» **Exercise prompt**
Find the word "follows" below. Copy each line that has it.

==== Raw data ====

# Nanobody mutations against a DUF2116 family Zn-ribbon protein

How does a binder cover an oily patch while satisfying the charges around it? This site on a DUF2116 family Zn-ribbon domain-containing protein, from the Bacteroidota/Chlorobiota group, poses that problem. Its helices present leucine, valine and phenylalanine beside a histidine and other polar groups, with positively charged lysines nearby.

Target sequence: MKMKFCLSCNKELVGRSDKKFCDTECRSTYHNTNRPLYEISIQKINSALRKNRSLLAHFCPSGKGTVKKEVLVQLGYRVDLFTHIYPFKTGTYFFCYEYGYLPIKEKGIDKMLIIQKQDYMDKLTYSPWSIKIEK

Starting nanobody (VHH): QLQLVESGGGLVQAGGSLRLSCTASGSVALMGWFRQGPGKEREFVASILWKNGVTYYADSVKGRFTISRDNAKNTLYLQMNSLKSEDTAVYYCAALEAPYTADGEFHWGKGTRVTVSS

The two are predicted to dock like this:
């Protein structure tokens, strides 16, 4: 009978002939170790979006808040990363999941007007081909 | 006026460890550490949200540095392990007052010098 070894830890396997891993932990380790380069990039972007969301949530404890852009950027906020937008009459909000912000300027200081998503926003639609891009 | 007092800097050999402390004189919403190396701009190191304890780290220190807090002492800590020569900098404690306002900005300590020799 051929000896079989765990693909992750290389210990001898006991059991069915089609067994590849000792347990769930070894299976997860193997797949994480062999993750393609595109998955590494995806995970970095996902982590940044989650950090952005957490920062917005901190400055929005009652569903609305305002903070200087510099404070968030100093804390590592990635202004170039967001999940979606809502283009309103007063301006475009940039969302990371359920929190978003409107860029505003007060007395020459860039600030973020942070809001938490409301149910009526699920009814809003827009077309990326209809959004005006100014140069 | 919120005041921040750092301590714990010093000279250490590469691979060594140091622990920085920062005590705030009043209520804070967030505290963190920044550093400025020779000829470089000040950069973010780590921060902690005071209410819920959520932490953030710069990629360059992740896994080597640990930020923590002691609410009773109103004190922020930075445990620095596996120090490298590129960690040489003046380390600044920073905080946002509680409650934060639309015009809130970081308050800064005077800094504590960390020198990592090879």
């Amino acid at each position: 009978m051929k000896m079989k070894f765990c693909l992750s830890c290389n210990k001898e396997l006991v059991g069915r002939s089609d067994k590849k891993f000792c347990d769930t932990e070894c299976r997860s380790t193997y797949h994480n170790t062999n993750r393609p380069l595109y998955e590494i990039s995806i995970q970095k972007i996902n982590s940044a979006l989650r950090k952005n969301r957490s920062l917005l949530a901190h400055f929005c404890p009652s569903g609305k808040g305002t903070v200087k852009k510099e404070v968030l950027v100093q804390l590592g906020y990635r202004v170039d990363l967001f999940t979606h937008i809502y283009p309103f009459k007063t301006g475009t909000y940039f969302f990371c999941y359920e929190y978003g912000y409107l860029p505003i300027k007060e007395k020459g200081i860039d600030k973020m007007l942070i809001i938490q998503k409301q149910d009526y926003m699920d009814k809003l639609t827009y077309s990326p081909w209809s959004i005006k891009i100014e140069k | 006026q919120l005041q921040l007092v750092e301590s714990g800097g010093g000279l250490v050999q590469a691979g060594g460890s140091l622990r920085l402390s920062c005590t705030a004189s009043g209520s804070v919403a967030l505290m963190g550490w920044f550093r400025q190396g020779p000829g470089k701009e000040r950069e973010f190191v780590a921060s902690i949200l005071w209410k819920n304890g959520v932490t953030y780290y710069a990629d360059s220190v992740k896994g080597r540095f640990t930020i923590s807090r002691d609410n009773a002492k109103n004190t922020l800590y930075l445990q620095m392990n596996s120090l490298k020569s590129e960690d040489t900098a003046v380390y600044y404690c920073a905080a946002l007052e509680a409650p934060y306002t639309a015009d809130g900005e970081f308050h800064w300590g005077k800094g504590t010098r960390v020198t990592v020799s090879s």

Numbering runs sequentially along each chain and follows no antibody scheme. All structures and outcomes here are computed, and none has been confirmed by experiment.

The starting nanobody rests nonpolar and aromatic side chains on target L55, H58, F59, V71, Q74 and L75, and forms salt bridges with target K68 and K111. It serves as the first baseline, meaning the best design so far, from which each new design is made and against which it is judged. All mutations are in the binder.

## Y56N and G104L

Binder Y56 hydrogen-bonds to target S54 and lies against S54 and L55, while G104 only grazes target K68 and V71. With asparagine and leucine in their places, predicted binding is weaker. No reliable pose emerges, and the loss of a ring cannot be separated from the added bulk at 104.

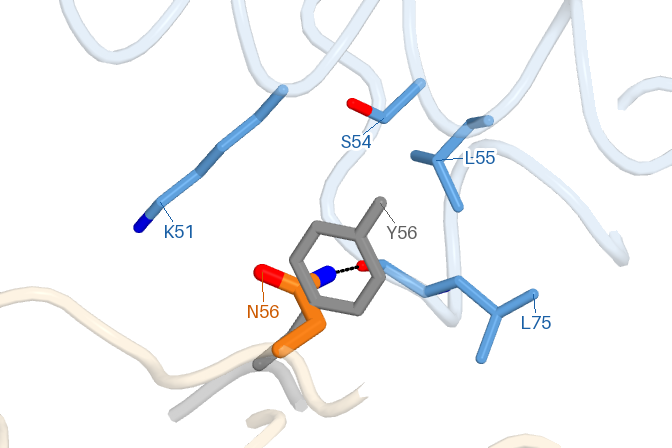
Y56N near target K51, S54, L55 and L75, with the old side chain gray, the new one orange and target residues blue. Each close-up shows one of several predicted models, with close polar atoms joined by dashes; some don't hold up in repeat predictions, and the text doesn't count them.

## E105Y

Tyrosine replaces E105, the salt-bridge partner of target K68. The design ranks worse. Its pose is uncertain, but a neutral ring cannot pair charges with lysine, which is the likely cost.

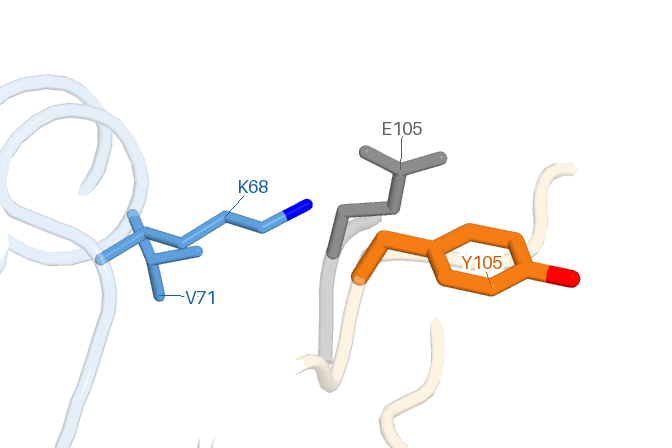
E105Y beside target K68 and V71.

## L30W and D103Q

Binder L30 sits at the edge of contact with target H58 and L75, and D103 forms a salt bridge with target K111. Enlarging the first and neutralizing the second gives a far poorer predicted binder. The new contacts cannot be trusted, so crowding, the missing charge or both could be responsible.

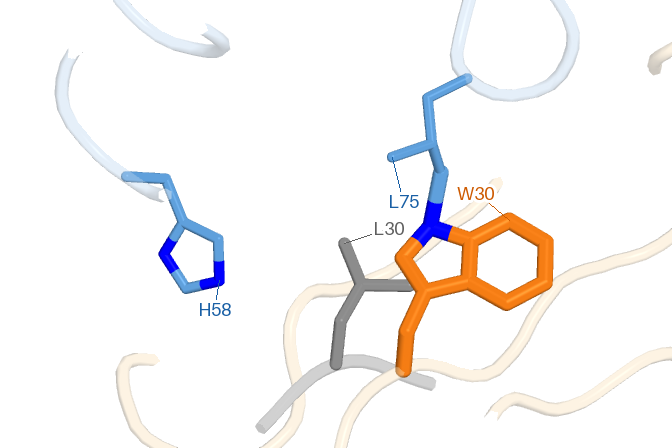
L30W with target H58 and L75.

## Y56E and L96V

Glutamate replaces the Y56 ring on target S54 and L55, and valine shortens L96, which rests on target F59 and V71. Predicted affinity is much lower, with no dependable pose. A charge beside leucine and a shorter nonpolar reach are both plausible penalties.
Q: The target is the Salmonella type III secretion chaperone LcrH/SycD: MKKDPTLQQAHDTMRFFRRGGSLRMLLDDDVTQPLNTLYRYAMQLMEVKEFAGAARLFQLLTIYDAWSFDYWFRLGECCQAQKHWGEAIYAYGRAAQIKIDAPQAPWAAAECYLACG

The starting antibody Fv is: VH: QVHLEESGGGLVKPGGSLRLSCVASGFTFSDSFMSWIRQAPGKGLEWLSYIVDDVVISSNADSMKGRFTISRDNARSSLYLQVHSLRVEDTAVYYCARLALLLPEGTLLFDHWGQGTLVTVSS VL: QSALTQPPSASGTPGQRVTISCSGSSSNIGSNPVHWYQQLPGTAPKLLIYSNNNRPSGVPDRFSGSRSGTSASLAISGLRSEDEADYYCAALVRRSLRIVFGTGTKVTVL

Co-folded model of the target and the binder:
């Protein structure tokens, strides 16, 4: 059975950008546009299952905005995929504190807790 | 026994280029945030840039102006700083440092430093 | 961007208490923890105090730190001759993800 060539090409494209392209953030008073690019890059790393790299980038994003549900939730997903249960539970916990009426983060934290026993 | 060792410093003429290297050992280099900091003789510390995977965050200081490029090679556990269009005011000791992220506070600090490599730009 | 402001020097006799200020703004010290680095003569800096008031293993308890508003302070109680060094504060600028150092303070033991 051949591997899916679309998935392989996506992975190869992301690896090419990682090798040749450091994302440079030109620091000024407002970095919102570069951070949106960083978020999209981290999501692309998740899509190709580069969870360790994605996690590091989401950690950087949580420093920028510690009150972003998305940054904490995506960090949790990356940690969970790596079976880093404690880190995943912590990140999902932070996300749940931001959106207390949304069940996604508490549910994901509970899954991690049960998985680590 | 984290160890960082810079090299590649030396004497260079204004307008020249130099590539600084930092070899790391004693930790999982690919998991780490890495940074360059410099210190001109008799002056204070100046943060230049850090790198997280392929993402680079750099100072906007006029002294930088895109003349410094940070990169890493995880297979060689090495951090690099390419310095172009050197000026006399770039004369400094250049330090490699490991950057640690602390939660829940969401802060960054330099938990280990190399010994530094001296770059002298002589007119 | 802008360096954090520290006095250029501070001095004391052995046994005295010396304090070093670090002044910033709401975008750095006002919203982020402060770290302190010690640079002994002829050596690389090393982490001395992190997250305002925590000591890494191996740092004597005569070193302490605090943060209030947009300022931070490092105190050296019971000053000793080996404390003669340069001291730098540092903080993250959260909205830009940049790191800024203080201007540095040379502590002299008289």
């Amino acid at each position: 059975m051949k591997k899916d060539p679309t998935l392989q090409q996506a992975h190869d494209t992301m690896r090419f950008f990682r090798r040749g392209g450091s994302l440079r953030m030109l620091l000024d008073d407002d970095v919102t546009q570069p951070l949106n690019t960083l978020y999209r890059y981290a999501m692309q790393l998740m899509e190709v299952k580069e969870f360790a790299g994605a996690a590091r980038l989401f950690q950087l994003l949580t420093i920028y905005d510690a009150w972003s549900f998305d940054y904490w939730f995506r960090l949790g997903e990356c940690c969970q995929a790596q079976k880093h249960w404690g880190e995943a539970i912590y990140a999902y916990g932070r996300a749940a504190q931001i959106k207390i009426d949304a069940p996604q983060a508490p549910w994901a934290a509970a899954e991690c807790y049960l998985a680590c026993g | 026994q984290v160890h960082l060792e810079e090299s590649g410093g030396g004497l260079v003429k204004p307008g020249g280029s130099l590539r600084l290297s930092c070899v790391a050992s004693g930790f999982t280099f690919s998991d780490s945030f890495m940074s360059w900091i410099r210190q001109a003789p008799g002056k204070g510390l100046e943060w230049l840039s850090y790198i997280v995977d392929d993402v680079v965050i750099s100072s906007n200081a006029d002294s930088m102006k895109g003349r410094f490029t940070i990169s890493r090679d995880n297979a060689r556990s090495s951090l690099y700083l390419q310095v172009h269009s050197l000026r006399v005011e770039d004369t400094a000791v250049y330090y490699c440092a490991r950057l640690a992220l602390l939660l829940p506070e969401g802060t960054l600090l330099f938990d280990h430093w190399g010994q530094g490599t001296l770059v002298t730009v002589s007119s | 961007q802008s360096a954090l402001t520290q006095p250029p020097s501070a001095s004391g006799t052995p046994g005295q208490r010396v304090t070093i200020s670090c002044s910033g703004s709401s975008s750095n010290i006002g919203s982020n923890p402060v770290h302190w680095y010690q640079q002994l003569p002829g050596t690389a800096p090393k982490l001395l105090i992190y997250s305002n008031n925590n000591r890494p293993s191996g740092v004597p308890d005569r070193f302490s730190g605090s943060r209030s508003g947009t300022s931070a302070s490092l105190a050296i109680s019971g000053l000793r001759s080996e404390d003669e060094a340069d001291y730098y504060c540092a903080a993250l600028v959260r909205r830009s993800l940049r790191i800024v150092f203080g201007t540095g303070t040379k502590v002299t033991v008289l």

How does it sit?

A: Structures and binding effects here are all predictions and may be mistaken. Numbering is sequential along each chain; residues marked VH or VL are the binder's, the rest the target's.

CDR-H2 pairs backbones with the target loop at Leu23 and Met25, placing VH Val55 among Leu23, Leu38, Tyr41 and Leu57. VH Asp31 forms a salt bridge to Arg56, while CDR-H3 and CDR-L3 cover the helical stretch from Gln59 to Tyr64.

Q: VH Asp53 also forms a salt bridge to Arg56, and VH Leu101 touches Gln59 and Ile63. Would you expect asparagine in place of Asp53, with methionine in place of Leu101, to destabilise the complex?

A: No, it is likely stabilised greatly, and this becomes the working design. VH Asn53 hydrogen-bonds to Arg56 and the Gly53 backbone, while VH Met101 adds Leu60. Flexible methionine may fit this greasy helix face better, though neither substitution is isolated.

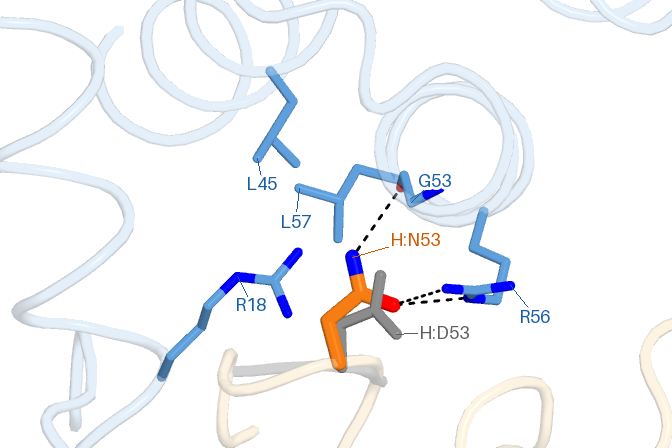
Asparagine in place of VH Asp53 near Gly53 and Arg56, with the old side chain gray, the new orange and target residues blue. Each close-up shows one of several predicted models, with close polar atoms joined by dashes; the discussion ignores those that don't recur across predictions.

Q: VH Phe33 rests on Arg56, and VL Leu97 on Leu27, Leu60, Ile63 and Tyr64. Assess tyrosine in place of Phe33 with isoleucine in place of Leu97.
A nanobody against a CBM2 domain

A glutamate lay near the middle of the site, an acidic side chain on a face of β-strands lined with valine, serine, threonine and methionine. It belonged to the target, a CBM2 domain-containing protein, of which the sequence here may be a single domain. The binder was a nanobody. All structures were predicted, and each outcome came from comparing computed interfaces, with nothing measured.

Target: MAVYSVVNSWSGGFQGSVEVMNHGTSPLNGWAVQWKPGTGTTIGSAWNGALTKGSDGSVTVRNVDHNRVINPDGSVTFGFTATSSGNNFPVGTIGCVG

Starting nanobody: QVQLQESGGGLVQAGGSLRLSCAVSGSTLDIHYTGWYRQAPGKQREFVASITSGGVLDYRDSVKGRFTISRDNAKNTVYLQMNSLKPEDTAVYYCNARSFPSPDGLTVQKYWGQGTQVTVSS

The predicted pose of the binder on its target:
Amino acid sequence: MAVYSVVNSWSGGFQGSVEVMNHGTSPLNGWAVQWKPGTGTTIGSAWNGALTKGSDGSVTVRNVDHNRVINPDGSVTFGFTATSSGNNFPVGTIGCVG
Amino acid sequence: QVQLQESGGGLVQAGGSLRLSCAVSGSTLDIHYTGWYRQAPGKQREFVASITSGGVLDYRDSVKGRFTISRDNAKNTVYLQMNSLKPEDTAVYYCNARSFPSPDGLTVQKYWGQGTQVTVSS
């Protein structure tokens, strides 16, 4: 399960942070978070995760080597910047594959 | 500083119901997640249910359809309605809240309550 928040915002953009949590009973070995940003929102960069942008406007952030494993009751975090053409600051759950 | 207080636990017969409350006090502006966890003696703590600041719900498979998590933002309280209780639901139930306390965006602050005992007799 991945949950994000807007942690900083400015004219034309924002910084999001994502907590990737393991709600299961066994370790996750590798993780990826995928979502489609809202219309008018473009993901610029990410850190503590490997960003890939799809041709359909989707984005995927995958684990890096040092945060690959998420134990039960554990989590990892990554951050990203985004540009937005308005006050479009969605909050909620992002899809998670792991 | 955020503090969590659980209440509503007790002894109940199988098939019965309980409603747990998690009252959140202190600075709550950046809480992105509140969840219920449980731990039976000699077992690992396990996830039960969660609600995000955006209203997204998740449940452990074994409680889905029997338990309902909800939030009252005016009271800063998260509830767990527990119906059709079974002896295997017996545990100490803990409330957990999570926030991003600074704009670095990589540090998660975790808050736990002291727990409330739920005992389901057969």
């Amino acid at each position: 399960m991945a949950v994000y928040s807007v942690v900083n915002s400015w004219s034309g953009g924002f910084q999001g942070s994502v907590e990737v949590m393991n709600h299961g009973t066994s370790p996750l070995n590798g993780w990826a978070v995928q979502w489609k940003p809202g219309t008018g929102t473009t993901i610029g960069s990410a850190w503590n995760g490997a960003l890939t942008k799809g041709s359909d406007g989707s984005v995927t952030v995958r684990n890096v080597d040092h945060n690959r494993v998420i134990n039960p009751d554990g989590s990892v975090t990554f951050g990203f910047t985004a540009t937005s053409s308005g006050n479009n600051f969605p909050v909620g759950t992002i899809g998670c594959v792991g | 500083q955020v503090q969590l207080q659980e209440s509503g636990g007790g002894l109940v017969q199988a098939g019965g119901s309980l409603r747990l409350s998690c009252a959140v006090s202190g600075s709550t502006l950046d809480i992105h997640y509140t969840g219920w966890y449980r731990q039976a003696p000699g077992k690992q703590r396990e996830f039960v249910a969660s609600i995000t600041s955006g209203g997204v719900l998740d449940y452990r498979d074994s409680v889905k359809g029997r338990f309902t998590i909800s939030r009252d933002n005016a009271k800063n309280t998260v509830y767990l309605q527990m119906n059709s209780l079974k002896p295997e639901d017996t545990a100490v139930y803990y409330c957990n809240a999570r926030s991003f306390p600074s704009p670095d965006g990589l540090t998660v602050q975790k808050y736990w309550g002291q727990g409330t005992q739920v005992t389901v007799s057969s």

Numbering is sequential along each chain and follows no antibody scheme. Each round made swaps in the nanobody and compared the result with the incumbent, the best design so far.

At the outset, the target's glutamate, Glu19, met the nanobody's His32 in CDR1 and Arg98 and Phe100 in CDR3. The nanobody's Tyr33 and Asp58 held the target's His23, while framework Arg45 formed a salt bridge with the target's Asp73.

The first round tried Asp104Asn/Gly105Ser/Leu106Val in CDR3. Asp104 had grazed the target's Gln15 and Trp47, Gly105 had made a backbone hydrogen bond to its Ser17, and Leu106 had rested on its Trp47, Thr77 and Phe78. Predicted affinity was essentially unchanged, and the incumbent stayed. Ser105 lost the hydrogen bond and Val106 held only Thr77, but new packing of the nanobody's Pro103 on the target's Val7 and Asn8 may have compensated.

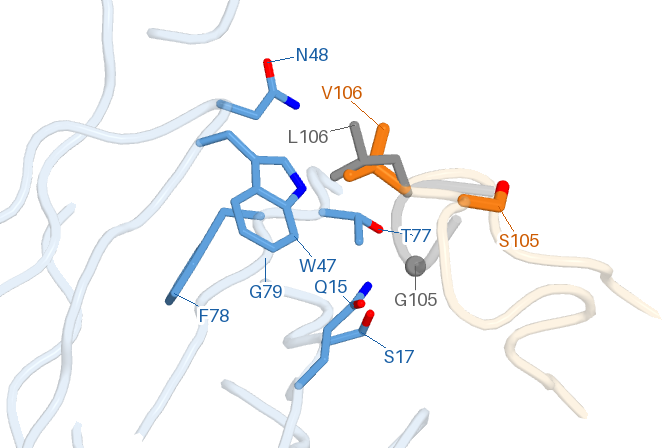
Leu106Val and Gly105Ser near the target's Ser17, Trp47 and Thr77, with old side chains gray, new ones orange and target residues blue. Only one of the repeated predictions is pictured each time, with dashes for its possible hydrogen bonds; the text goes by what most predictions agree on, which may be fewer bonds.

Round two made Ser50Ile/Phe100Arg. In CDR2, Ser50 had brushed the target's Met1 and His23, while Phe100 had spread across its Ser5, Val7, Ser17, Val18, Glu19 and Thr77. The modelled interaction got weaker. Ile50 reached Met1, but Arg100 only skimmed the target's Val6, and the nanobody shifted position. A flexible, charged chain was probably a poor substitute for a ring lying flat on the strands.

====

» **Solution for this problem**
Numbering runs sequentially along each chain and follows no antibody scheme. All structures and outcomes here are computed, and none has been confirmed by experiment.
Numbering is sequential along each chain and follows no antibody scheme. Each round made swaps in the nanobody and compared the result with the incumbent, the best design so far.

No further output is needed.